I held today my presentation about the Human Design. One of the feedback that the participants shared was that they could clearly see that I have found my passion. I can still remember the time I felt the same way about the Law of Attraction as I now feel about the Human Design. At this very moment I have an unshakeable trust in Human Design and I truly believe that this is THE thing.

It’s easy to speak convincingly and from my heart when I am all in it myself. Looking back on the time when I was carried away with the Law of Attraction, I think the aspect of it that resonated the most with me was its focus on positivity. I see that my focus on the things that were well during the treatments for leukemia played a significant role in my recovery, without in any way diminishing the role of the medication.

I recall myself being uncompromising in my conviction that the Law of Attraction would be the answer to all questions. It took a great deal of time and several people doubting its effectiveness before my stance on it changed. I have a vivid memory of myself standing in front of an critical audience staring out of the window trying to find a way to answer to their questions. And I remember succeeding in it.

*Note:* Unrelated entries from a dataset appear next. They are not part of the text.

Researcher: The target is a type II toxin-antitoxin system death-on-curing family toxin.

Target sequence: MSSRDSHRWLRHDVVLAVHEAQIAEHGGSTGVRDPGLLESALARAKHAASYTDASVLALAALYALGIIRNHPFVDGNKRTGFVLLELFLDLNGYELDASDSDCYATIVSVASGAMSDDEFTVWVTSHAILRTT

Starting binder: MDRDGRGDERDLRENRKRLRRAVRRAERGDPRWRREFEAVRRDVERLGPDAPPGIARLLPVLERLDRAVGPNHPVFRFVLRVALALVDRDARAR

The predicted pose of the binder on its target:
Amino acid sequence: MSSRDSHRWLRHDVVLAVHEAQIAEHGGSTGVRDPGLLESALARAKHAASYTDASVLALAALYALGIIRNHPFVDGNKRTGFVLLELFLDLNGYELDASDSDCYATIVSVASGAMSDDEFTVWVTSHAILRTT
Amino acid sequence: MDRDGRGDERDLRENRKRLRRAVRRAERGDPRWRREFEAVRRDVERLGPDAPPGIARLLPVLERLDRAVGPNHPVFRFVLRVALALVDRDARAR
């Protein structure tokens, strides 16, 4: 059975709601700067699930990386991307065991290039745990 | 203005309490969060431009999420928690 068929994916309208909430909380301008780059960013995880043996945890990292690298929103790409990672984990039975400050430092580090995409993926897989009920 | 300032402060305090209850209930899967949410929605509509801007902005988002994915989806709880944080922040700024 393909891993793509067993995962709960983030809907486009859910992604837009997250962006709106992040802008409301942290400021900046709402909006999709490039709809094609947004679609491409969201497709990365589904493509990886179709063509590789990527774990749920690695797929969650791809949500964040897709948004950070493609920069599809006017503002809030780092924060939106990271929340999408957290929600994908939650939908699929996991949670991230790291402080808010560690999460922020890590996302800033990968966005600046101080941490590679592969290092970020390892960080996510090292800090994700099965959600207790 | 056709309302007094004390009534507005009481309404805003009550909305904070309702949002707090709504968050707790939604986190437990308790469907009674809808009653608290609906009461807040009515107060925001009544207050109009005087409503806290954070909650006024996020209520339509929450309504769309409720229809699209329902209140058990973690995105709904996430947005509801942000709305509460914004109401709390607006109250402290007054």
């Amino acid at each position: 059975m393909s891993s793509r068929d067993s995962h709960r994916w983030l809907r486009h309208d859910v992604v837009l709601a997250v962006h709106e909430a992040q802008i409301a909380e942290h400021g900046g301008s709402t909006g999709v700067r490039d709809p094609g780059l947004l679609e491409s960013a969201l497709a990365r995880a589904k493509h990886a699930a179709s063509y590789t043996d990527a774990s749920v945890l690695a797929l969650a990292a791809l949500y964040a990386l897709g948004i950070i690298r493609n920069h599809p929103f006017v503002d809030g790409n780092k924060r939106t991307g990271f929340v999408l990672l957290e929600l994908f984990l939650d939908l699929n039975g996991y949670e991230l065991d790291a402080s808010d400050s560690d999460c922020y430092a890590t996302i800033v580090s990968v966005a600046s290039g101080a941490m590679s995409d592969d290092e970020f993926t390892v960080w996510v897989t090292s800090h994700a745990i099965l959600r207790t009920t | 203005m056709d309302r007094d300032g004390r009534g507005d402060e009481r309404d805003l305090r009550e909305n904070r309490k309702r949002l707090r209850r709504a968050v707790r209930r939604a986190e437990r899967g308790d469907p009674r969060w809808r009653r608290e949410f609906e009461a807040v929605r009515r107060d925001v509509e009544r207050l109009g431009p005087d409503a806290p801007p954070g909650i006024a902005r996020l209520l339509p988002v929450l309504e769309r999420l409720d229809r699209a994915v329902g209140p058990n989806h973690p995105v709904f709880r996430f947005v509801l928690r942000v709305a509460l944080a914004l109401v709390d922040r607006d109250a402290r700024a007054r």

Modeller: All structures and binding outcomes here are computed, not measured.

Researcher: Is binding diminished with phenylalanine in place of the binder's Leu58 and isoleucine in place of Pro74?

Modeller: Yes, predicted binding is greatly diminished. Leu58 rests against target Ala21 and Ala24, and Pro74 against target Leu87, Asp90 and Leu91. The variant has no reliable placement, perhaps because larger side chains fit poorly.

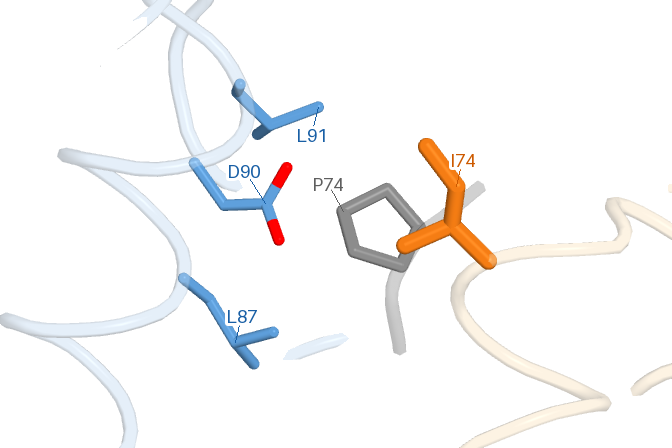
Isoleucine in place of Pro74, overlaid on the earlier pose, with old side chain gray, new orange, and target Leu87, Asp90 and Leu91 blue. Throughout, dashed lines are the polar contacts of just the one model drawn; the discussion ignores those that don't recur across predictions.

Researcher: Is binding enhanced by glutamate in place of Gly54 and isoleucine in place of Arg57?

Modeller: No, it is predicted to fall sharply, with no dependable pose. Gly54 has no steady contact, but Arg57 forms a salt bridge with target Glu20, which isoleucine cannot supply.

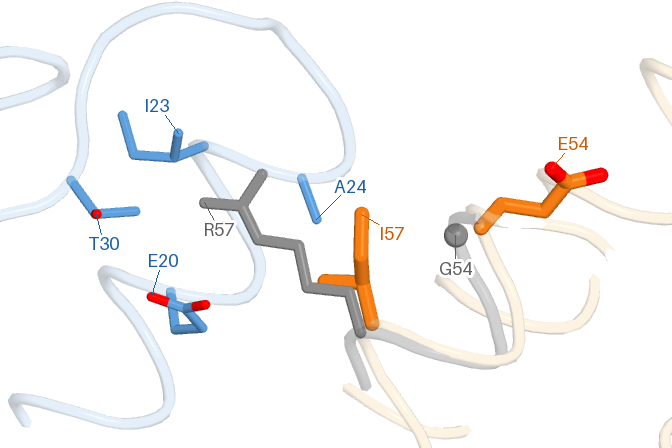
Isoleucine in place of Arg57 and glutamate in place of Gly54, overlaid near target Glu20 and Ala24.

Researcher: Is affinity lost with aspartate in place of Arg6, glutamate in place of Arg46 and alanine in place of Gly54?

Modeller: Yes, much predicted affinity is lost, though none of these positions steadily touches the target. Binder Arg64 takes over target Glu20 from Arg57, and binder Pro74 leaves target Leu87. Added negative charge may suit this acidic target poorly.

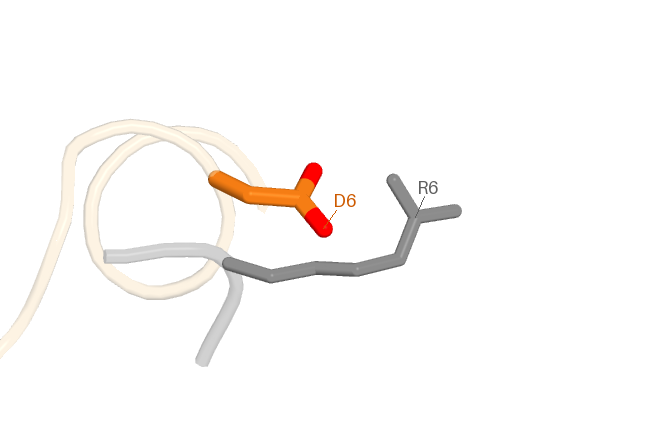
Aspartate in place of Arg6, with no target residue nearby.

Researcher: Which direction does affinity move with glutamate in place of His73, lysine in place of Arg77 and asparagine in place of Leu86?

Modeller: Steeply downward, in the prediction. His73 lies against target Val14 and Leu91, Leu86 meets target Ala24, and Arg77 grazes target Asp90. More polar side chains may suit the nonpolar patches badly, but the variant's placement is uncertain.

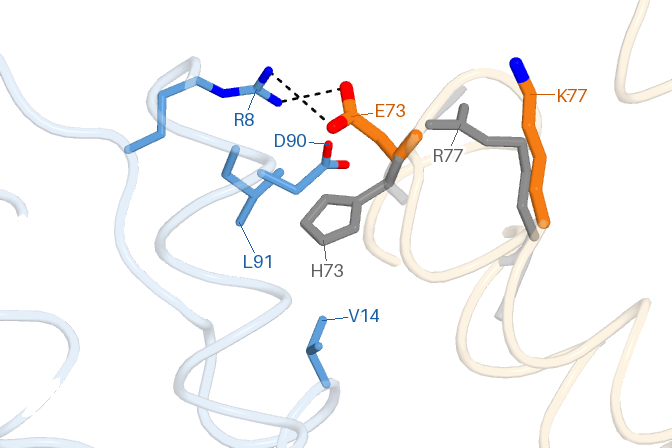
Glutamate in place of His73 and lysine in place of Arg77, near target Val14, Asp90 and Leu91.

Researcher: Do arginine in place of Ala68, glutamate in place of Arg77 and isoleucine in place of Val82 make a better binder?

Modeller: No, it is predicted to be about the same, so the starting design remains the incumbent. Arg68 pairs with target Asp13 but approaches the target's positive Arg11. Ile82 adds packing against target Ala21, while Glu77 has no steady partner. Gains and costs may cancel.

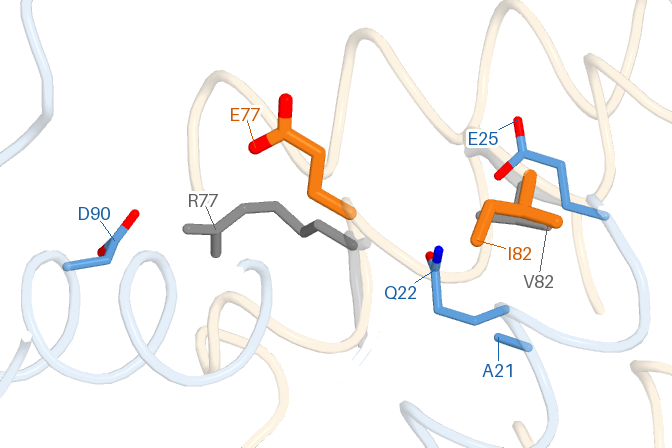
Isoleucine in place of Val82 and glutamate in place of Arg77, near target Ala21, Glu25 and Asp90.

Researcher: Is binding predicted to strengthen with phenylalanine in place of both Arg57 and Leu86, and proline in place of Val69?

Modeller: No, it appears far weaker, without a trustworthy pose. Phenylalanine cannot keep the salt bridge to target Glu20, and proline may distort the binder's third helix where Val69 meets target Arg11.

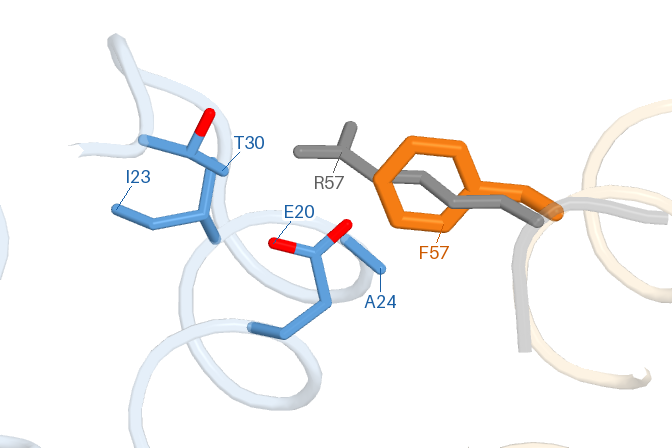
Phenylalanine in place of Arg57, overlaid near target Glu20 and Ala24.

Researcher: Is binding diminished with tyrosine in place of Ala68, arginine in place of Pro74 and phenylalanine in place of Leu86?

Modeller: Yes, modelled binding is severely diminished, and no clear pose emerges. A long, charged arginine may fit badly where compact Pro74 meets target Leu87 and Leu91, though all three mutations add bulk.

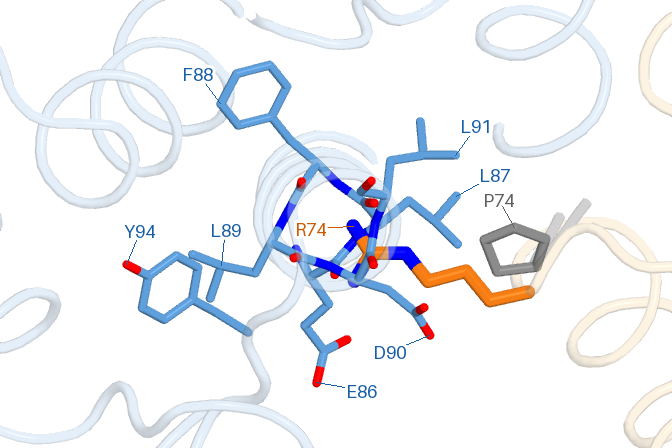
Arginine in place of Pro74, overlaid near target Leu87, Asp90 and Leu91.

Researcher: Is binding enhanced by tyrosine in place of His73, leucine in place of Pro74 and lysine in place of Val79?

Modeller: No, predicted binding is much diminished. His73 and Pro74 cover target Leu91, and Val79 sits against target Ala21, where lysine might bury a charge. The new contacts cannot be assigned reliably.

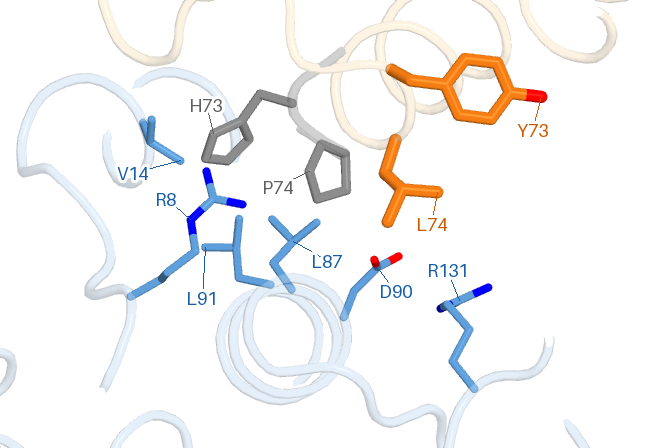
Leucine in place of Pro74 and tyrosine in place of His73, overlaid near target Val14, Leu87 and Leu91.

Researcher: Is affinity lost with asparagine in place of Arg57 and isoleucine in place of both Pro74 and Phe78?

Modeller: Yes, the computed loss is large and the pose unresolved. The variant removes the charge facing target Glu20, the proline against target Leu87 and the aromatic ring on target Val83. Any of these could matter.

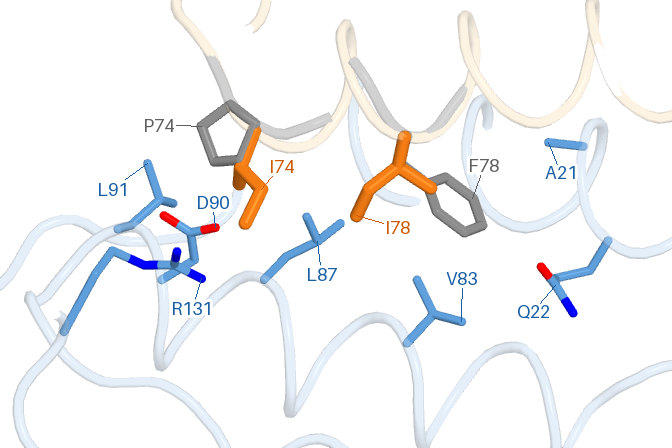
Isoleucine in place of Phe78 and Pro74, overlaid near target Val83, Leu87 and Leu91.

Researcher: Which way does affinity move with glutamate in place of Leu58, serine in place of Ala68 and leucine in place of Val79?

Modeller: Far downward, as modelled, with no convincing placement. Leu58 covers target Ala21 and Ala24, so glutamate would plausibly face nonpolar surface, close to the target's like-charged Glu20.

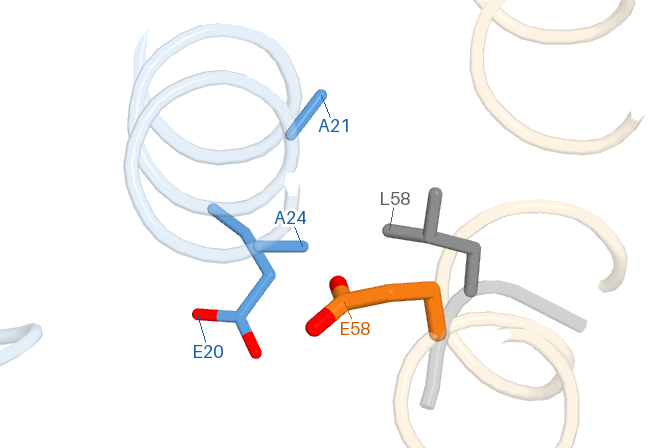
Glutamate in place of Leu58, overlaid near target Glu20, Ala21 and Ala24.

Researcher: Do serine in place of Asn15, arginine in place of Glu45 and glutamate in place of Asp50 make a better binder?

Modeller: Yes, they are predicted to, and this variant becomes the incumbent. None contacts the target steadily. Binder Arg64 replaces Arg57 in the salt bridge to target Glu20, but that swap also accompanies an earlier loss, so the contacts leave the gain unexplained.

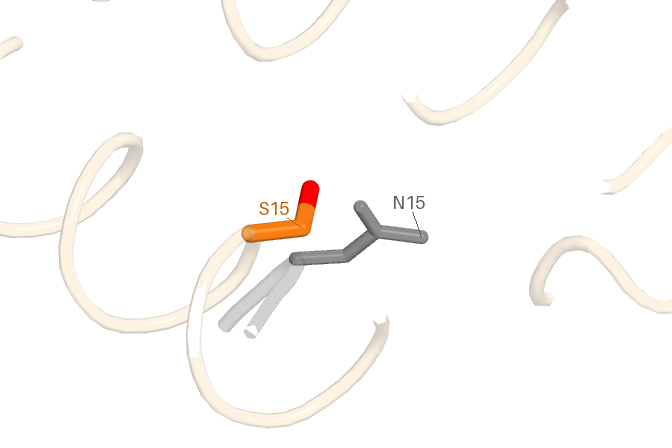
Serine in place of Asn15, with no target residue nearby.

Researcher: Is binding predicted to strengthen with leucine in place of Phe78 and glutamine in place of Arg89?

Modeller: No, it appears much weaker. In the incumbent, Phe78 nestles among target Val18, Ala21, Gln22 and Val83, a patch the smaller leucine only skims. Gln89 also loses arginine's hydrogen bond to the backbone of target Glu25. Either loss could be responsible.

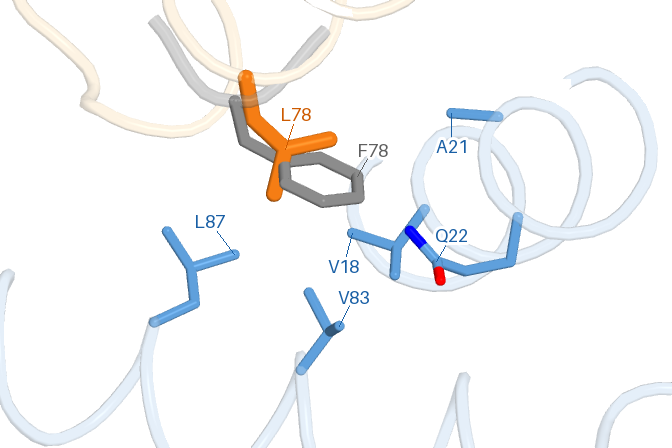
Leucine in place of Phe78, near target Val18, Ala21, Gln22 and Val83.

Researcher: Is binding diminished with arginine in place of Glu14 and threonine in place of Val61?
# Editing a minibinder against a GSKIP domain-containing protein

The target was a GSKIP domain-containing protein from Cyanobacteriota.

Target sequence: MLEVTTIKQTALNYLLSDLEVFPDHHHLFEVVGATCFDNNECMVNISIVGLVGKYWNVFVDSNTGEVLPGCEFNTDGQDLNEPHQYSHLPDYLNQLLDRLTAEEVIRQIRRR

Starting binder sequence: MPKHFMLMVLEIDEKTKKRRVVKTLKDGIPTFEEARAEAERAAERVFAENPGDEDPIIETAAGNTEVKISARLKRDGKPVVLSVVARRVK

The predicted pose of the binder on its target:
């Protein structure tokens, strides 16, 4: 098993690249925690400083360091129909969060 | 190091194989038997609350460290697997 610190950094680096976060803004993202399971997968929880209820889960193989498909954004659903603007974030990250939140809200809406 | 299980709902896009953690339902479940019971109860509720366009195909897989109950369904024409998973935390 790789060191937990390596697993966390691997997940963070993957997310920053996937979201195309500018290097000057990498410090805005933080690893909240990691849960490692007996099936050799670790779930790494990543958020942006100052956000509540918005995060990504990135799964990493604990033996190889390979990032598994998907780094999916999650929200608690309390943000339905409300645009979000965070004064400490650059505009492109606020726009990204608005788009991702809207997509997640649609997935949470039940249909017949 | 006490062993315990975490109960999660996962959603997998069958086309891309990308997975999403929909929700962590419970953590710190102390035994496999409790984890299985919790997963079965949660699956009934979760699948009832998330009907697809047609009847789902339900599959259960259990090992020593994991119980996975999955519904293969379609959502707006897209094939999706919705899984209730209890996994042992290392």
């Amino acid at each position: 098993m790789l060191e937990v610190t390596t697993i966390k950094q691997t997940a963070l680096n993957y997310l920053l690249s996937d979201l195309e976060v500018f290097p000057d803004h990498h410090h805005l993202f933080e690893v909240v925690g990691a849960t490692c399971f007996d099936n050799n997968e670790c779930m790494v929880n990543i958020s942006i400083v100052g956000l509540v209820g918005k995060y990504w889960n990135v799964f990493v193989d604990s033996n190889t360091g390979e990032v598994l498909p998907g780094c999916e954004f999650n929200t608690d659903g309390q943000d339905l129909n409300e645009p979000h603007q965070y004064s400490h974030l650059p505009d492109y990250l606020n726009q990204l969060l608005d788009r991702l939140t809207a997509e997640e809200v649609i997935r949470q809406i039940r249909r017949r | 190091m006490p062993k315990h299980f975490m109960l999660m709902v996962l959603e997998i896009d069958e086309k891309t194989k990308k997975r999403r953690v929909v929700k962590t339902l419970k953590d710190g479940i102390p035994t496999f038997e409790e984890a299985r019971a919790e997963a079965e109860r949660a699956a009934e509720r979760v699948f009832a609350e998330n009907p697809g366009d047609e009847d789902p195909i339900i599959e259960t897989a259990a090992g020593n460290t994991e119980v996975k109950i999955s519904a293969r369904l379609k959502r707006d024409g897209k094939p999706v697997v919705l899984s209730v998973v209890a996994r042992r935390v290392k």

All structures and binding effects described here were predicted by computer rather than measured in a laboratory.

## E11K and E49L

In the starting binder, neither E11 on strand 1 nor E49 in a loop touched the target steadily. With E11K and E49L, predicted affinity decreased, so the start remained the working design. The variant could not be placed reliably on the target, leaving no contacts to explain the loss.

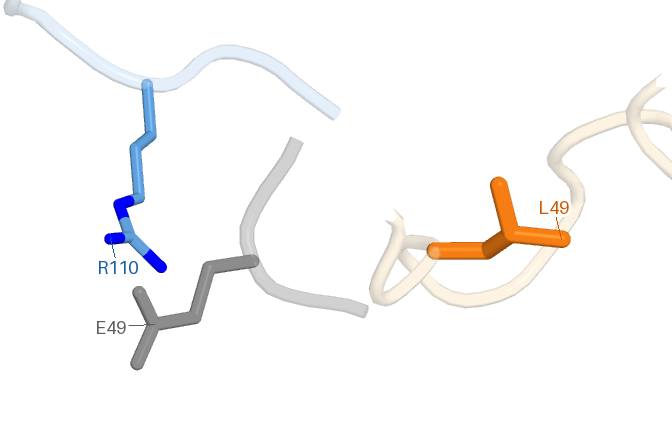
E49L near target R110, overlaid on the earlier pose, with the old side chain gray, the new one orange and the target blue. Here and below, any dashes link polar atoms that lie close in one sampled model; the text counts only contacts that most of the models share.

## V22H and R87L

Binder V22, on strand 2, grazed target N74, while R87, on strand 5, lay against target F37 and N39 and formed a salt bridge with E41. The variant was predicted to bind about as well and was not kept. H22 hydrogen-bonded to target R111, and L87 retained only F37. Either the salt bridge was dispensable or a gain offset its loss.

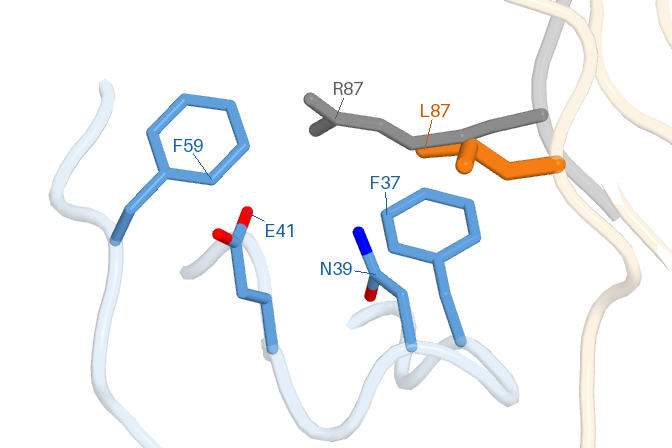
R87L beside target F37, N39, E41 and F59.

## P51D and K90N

Conviction, decision making, trustWhen I truly believe in something, I can convince others about it as well. But when I get more information my own conviction changes. This comes from my inner authority in Human Design, splenic awareness generated. Spleen Center is all about intuition, health, survival, and time. The messages it gives me will guide me to stay safe in that particular situation. When the situation changes, the message can change as well.

Having Spleen as my inner authority gives me the ability to make spontaneous decisions, which aren’t permanent. I can sense a deep conditioning preventing me from using this capability. I think that I have heard often that I would need to make up my mind and stick with it even when the circumstances evolve. I need to regain my trust in my own adeptness to make adequate decisions for myself.